[Source information Boundary: Start]

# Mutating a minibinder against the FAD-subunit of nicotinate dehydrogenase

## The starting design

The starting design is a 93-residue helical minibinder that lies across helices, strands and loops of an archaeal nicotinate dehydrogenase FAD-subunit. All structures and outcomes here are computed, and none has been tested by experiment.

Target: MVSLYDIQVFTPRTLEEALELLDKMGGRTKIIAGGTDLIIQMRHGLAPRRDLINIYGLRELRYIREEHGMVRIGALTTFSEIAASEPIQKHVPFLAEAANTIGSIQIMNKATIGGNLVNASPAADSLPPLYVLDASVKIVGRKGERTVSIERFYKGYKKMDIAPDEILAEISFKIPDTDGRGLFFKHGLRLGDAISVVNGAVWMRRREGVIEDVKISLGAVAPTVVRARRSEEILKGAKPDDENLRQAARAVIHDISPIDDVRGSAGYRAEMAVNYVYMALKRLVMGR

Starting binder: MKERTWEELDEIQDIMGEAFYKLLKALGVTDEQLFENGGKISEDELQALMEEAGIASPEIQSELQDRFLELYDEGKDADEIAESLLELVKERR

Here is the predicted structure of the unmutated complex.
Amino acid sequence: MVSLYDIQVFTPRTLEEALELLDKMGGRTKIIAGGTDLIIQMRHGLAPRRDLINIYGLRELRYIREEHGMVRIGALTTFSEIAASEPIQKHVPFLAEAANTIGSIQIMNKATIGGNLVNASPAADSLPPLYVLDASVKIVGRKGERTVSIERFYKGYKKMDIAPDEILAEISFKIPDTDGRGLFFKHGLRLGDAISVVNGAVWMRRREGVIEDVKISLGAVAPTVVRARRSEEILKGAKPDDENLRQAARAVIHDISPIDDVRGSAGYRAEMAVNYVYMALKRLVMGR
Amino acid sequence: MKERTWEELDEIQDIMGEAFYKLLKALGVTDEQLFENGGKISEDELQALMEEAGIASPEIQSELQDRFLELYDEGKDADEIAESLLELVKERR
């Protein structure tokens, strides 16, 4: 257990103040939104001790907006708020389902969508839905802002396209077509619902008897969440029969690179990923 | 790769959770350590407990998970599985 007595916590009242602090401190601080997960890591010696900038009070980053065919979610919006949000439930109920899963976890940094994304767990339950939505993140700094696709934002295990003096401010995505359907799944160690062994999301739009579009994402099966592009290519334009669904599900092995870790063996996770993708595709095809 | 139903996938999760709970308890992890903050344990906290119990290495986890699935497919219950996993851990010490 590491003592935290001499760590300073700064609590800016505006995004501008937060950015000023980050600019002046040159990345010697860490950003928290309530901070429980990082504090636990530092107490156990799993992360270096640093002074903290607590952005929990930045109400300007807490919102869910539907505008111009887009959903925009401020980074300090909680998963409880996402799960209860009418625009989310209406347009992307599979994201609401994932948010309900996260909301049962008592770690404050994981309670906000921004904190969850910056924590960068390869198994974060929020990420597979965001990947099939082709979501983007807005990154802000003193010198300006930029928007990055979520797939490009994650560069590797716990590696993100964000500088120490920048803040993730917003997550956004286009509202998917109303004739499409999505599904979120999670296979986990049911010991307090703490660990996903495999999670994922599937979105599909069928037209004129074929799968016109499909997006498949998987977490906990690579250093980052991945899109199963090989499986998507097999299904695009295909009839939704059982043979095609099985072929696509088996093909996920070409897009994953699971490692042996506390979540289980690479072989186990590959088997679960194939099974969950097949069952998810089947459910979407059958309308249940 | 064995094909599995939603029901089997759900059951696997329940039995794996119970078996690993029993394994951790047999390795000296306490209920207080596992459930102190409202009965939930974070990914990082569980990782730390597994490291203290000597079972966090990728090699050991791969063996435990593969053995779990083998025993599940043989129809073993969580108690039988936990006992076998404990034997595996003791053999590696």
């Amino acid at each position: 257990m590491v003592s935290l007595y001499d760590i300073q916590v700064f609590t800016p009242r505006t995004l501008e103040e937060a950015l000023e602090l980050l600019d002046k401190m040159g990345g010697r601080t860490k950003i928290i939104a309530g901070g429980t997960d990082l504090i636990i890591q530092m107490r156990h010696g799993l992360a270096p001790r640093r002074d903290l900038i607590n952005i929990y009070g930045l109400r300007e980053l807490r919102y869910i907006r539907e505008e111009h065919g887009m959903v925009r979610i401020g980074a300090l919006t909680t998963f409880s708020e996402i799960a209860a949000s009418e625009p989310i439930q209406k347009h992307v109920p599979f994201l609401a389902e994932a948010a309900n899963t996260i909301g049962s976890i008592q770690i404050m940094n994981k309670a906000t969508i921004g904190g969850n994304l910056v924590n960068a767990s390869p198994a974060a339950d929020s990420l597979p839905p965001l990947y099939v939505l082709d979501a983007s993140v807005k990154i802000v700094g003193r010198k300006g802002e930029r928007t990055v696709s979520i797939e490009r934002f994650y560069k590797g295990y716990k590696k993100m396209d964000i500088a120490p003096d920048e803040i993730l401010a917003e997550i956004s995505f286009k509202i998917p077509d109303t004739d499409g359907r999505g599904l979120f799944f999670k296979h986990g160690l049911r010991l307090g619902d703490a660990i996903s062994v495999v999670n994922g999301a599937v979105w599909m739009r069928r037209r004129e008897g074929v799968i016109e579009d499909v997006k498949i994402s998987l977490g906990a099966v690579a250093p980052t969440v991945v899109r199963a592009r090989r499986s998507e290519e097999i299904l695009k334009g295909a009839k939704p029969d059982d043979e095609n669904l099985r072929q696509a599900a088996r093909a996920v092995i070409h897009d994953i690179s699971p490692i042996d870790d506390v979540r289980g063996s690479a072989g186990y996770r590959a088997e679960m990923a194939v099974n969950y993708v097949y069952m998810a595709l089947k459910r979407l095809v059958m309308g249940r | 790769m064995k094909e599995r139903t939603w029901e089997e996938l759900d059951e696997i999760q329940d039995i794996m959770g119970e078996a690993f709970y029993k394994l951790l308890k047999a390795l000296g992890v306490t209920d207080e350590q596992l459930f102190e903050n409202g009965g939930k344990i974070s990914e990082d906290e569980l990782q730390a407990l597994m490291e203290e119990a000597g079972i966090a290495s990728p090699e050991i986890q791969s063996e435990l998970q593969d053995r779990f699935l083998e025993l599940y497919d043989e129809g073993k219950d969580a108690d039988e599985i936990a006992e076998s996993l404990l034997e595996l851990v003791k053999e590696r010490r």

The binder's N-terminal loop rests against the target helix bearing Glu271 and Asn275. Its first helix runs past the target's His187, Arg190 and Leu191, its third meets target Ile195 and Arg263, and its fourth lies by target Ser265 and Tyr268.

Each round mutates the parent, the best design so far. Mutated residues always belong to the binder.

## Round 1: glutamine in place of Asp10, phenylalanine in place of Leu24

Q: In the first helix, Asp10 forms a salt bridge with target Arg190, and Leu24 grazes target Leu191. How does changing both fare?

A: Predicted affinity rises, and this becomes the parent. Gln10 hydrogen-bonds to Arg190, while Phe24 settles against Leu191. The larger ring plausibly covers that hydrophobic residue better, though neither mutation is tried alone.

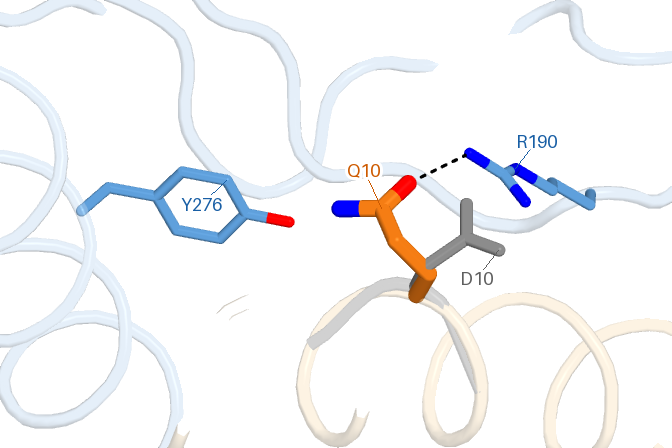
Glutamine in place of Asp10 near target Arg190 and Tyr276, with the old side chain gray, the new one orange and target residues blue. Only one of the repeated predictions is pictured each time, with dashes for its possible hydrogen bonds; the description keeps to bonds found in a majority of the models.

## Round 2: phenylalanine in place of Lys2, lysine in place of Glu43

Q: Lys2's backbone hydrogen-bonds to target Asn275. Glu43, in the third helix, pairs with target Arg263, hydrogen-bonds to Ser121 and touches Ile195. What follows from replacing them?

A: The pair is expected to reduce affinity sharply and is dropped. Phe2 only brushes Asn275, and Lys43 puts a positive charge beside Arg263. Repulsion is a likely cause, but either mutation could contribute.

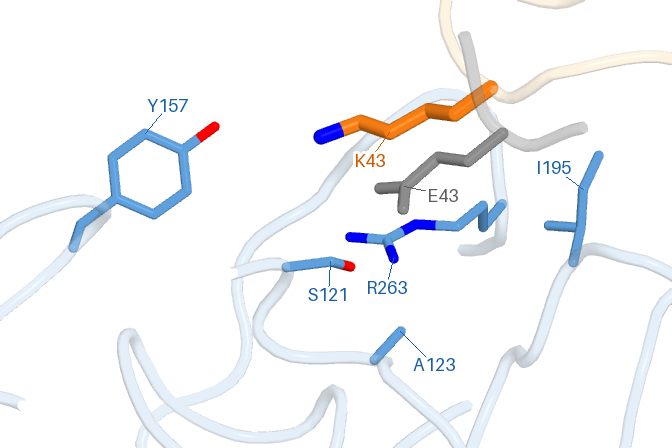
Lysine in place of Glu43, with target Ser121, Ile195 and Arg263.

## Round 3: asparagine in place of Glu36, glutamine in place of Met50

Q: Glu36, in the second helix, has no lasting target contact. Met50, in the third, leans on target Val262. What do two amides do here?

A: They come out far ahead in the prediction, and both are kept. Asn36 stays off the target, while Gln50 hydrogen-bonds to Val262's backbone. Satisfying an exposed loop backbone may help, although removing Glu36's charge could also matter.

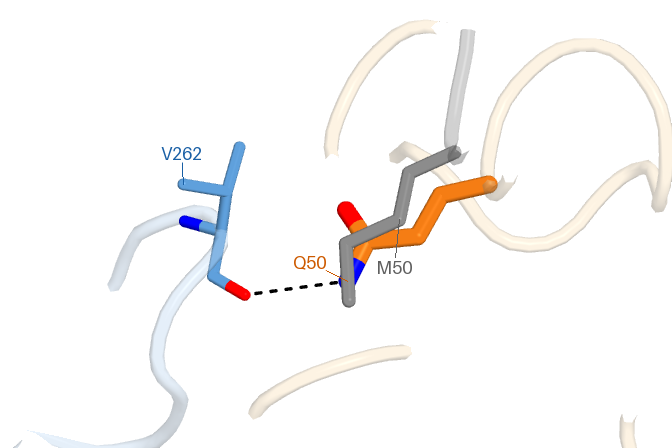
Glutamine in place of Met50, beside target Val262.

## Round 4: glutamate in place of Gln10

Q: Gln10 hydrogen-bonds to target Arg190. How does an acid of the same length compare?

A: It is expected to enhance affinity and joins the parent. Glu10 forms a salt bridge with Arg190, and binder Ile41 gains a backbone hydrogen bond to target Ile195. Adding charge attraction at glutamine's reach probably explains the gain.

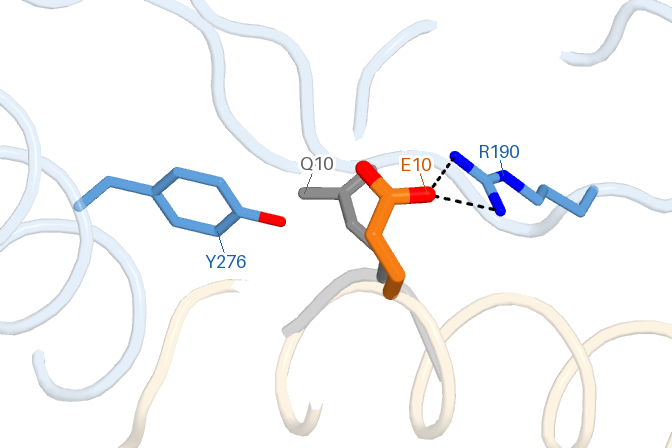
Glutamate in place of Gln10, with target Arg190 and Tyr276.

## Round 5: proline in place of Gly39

[Source information Boundary: End]
[Source information Boundary: Start]

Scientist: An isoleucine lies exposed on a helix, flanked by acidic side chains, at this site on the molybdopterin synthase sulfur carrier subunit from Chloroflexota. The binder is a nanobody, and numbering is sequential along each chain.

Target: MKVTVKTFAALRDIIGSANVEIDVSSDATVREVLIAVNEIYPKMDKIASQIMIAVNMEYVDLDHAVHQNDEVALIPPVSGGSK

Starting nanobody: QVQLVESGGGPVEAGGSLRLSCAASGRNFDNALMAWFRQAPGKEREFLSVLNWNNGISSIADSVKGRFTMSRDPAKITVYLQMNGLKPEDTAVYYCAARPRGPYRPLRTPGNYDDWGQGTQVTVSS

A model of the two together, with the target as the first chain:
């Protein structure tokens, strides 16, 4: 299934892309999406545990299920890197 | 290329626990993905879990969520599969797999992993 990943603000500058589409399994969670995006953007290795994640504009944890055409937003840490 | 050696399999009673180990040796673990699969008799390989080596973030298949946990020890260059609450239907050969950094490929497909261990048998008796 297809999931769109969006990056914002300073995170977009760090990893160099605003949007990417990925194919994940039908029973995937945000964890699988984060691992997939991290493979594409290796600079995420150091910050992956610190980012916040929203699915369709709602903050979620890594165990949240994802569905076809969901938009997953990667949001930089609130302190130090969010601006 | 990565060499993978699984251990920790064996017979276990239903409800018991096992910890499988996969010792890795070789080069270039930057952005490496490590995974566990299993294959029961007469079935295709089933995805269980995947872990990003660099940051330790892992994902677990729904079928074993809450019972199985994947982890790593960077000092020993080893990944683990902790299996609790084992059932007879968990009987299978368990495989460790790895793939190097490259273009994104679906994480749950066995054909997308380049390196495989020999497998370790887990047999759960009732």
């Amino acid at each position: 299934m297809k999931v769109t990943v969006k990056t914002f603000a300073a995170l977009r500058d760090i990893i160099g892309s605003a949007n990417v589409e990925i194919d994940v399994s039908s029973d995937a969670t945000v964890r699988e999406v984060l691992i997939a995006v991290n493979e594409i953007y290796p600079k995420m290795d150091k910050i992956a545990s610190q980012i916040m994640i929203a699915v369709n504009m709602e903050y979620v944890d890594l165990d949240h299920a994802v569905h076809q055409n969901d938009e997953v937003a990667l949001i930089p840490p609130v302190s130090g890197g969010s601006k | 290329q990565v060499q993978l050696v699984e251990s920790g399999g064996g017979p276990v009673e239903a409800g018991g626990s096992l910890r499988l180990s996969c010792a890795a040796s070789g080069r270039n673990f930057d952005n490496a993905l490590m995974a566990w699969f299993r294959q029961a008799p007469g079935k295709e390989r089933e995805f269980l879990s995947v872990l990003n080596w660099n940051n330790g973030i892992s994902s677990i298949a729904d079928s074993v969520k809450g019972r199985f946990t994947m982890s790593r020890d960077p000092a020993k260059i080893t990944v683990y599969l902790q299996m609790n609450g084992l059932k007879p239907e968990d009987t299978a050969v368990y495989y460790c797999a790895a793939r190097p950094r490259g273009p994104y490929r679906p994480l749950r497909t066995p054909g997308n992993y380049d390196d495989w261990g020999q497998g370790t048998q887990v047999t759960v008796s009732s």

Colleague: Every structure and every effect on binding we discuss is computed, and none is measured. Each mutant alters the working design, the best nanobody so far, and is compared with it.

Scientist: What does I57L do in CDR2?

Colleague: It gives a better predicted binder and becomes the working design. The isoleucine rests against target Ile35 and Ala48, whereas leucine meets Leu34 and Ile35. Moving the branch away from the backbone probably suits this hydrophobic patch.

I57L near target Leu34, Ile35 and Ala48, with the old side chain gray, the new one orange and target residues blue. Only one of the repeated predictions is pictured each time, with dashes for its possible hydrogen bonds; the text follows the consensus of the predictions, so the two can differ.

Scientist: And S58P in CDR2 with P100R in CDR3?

[Source information Boundary: End]

### Exercise directions
Search the material above for the word "minibinder", then copy out each line that has it.

### Answer box
# Mutating a minibinder against the FAD-subunit of nicotinate dehydrogenase
The starting design is a 93-residue helical minibinder that lies across helices, strands and loops of an archaeal nicotinate dehydrogenase FAD-subunit. All structures and outcomes here are computed, and none has been tested by experiment.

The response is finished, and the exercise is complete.